Matt Carpenter: Wunderkind

Posted: June 15, 2013 at 9:49 am   /   by   /   comments (0)

Meanwhile…

– Adam Wainwright, too, is dispelling those who questioned whether he would return to his pre-Tommy John effectiveness. He ranks first among qualifying starting pitchers in WAR, innings pitched (103), complete games, shutouts, quality starts, Fielding Independent Pitching, and strikeout-to-walk ratio. He’s also given up the fewest home runs per 9 innings as well as walks per nine innings. In fact, if you take into account his intentional walks, he is on pace to have the highest strikeout-to-walk ratio in history.

– David Freese has rebounded nicely from his less-than-stellar start. Since he hit a grand slam for his first 2013 home run on May 17, he’s slashed .361/.430/.542. Sports talk shows have begun to speculate that this could be his final year in St. Louis due to his age and injury history, but as his lines slowly fall more in line with his career averages, this talk will fade.

– Few Cardinals teams have reached the 100-win plateau. The 2004 and 2005 Cardinals won 105 and 100 games, respectively, but overall, this has happened exactly eight times since the 1882 St. Louis Brown Stockings first began play in the American Association.

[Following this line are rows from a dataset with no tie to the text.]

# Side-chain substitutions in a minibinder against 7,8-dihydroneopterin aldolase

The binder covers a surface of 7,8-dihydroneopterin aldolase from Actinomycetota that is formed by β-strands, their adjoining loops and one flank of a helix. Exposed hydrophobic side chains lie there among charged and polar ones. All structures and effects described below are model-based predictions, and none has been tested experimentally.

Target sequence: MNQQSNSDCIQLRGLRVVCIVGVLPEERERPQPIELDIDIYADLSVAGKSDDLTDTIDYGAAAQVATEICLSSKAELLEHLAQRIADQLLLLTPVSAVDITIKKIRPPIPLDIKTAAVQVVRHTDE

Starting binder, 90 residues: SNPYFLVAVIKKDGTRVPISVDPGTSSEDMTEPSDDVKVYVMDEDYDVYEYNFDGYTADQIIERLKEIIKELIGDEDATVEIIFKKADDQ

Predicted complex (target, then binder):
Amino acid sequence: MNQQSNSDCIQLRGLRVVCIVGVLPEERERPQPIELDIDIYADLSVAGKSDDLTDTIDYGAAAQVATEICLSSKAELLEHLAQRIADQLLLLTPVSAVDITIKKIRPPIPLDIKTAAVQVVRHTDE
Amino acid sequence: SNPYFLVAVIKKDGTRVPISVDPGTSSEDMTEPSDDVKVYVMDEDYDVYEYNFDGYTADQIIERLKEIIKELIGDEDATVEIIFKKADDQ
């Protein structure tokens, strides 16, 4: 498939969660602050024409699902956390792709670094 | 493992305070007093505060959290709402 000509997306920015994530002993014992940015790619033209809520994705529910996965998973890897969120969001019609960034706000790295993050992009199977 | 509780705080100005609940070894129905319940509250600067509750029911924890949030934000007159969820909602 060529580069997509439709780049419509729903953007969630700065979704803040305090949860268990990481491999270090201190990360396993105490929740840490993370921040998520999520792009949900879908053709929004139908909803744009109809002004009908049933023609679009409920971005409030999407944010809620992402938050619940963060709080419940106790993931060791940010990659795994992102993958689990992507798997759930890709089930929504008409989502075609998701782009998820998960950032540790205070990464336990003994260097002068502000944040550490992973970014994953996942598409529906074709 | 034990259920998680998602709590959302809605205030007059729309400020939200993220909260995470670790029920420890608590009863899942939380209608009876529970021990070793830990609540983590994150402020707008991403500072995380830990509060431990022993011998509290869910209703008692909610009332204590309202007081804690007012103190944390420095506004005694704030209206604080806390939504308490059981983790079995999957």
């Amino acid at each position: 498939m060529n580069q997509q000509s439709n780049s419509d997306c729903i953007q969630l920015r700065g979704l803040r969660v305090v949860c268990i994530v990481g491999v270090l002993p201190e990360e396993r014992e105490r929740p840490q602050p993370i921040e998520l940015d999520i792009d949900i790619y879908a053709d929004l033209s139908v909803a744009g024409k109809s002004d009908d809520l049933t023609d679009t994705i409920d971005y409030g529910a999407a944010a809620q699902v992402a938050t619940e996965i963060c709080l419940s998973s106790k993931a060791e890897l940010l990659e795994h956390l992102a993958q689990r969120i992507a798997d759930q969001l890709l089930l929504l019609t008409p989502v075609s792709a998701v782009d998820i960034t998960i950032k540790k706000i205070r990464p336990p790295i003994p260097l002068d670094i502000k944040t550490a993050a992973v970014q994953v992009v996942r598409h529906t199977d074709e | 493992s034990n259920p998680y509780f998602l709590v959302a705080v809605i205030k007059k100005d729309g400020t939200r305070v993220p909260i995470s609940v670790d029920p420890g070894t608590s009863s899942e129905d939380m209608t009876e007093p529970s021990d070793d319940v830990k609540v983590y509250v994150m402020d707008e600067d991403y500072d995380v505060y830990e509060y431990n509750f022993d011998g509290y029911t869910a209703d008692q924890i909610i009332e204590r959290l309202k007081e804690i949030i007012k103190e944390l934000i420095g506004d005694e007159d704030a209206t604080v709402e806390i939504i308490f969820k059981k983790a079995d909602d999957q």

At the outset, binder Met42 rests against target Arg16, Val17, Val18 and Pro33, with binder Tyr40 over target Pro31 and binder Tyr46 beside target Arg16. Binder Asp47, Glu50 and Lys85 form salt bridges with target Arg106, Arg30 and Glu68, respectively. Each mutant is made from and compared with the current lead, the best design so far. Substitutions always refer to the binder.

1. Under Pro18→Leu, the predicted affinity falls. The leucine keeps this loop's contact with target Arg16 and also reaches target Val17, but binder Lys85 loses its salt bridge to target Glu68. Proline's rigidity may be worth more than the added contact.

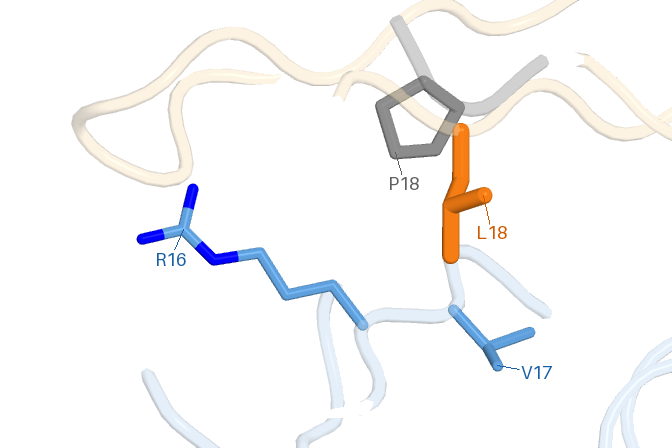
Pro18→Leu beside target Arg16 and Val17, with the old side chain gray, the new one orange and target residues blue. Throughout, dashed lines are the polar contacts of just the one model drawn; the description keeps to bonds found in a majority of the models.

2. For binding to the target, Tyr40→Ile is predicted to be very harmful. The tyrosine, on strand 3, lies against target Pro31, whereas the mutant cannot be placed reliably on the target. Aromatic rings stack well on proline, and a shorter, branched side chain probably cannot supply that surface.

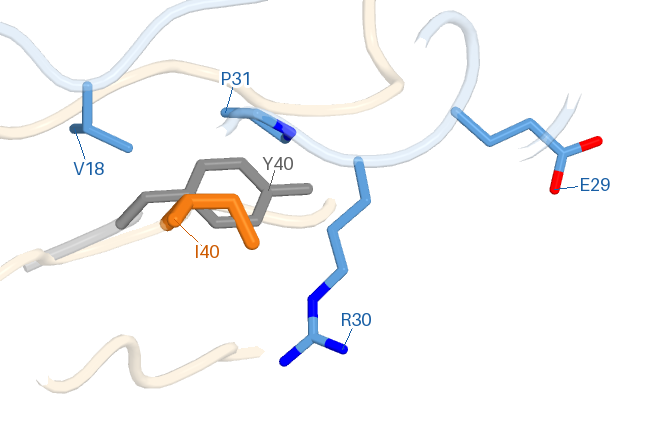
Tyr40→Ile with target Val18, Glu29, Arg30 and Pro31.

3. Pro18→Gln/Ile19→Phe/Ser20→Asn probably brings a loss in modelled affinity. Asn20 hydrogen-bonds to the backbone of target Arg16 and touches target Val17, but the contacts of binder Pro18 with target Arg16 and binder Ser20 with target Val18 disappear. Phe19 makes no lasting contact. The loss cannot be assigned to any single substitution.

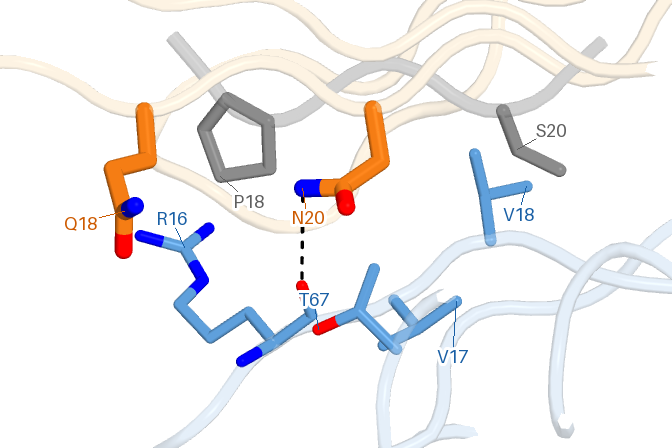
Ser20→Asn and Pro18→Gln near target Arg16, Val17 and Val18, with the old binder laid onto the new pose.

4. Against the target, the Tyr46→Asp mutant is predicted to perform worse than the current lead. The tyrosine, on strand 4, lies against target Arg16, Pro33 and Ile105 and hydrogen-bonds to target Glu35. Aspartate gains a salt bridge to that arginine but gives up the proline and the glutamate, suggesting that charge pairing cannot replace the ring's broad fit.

This year, though, even with the loss to the Marlins(!) last night, the team is on pace to win 104 games. And while there is a good chance some of the shine will fade (Carpenter, Wainwright, and Yadier Molina are all off to unprecedented starts, while Carlos Beltran faded considerably in the second half last year), keep in mind that of the Cardinals’ remaining 95 games, 45 (47% of the schedule) are against seven of the eight worst teams in the majors:

Miami – 5 (.303 winning percentage)

Houston – 4 (.353)

Milwaukee – 9  (.409)

Chicago Cubs – 17 (.415)

LA Dodgers – 4 (.424)

LA Angels – 3 (.433)

Seattle – 3 (.441)

Fun Notes and Anecdotes

Well, not really a fun note, but an interesting one, anyway. Two weeks ago, the Cardinals and Royals waited out a 4 hour, 32 minute rain delay. I was heading to the train station to go to Chicago at roughly 3:00 that Friday morning, and when we drove by the stadium, the lights were still on. That’s gotta be the crew just cleaning up after the game, I thought.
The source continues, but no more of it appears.